After a few days of marathon listens (including the five hour ride to and from Amman) I finally managed to finish listening to the 43 hours and 3 minutes of Shantaram. Its a good listen. A well read and engrossing story. Towards the end I started disliking the main guy. His constant soul searching drove me nuts. Still the reader does an amazing job with all the voices and accents. I am very happy to be done. Its the same sort of feeling I get when I get to the end of a guitar. After so much work, I cannot stand to see the damn thing any more.
Now I am listening to The Tipping Point by Malcolm Gladwell. I read his book Blink a few years back (in paper form) and found it fascinating. A tipping point is the level at which the momentum for change becomes unstoppable. He claims that ideas, products and messages behave like viruses. There is a point where critical mass is reached and as in any epidemic, there is no going back. Its great to be listening to some non fiction again. And Gladwell's three rules of epidemics, The Law of the Few, The Stickiness Factor and The Power of Context, is plenty food for thought. Read the book if you want more.

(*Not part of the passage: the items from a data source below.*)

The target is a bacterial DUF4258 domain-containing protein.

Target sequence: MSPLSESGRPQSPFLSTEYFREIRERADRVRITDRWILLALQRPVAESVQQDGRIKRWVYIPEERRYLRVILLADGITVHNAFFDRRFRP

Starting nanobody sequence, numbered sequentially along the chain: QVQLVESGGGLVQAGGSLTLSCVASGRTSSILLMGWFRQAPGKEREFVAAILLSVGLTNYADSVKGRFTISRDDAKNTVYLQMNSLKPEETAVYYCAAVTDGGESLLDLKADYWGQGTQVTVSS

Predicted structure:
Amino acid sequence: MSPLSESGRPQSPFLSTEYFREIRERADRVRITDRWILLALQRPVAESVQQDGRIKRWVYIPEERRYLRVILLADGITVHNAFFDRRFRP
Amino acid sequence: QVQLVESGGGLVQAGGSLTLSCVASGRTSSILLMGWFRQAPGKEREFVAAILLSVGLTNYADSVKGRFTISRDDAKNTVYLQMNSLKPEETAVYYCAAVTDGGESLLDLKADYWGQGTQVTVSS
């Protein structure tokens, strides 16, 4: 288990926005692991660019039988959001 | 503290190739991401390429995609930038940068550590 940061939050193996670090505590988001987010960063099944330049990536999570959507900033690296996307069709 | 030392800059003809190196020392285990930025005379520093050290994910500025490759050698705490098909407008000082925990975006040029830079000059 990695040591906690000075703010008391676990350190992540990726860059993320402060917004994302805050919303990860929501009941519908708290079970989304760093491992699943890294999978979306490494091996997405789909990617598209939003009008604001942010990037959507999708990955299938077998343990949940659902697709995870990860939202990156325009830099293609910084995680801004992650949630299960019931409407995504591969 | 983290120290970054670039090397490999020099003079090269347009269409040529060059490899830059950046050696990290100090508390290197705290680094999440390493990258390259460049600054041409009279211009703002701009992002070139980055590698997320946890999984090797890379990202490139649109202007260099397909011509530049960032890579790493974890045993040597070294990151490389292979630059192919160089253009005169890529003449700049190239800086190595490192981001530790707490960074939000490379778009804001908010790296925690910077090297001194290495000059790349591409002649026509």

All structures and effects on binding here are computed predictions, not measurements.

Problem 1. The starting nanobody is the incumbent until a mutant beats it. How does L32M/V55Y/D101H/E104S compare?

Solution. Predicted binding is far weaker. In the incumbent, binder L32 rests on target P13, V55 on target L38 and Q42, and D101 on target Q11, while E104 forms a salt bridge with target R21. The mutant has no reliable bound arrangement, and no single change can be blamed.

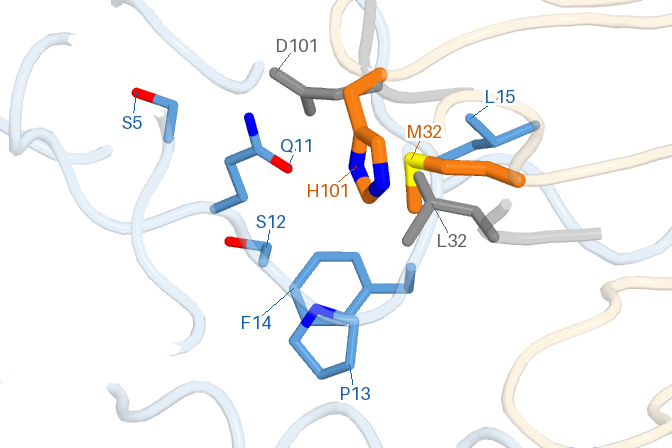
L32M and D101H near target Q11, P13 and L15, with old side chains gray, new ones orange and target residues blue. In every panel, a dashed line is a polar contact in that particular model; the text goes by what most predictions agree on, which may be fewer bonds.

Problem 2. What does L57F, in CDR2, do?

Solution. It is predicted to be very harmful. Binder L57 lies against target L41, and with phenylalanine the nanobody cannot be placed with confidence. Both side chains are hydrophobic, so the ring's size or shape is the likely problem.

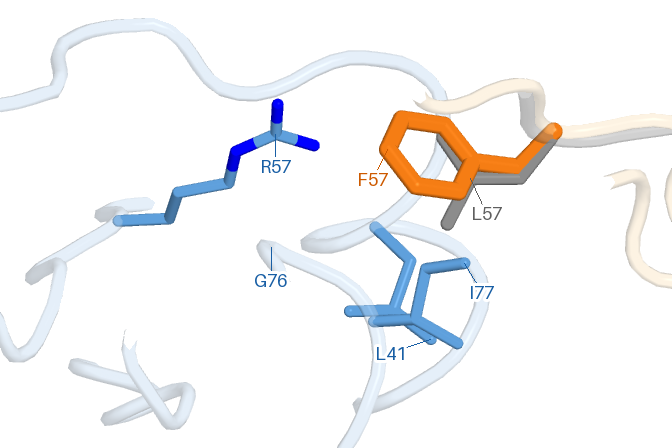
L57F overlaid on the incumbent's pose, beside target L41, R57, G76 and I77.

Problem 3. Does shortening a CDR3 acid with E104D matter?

I think I will avoid fiction for a while, Shantaram was absolutely exhausting. I had to fight a Cholera outbreak in a slum. Spend four months in an Indian jail with the dude. Then nearly freeze to death fighting in Afghanistan. I think I am just way too impressionable for fiction. Give me facts, just the facts.
Water works
22 hours ago
1 comment:
I LOVED "Shantaram", but remember having exactly the same feeling at the end. In fact, I thought he should have ended the book much sooner and perhaps written a sequel. However, the narrator was magnificent!